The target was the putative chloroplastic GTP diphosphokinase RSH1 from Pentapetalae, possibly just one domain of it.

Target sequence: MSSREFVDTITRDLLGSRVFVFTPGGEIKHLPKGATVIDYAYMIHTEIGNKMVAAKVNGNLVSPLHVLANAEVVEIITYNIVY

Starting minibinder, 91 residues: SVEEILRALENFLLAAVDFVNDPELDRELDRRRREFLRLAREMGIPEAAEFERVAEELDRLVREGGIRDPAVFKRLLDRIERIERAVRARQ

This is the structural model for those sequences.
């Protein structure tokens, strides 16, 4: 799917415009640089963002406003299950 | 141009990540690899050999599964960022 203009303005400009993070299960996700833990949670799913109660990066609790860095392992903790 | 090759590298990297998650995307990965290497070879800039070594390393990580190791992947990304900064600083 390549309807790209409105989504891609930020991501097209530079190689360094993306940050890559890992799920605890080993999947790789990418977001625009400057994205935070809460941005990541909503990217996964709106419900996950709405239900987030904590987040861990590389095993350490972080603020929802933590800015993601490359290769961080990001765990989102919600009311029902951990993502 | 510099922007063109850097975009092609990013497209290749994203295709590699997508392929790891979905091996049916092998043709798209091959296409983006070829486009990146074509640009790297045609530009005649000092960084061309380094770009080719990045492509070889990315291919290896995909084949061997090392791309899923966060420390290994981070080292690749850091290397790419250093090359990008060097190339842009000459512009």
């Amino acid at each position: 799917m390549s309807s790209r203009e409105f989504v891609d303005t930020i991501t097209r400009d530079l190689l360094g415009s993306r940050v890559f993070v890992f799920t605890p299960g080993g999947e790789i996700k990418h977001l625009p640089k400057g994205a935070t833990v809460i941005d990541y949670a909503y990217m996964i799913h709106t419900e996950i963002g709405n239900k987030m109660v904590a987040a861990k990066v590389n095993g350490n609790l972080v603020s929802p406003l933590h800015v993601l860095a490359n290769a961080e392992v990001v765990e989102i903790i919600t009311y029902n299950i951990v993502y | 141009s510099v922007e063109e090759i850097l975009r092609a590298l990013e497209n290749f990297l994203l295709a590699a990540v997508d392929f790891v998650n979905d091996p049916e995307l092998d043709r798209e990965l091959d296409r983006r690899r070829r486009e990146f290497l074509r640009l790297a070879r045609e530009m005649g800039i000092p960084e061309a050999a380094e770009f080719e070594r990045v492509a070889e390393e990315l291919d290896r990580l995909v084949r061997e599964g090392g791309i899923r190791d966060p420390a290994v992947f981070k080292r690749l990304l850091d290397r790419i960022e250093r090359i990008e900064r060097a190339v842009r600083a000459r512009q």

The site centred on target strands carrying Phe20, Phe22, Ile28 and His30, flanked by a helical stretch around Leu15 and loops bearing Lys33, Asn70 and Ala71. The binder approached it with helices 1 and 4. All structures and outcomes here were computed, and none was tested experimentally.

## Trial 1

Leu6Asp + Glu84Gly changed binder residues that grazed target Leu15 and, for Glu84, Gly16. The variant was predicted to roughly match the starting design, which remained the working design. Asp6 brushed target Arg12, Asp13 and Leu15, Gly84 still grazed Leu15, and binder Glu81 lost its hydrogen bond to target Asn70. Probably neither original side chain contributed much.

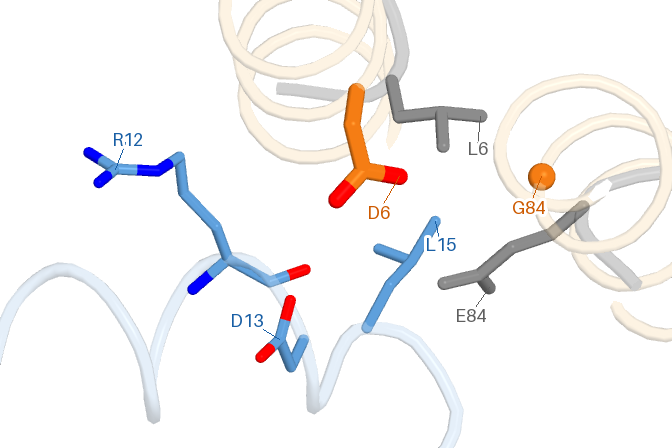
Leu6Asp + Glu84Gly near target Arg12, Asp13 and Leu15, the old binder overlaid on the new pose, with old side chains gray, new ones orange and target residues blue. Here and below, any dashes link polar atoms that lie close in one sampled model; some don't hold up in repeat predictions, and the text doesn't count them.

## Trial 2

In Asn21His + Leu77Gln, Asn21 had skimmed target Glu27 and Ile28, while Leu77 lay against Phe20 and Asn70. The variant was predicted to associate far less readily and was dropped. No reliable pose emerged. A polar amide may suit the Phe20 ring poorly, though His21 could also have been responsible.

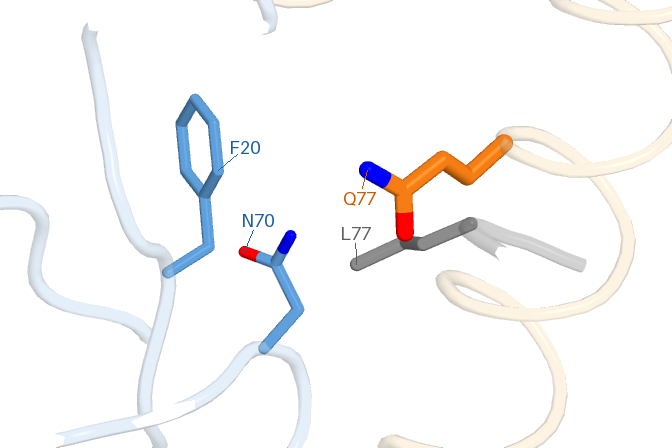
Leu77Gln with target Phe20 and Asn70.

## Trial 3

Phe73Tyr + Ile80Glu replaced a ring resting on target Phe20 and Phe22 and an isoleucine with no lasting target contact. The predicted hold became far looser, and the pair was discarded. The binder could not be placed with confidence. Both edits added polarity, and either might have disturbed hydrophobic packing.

====

What is being asked:
Looking at the data above, say how many lines contain "model", and give no other words.

Output:
2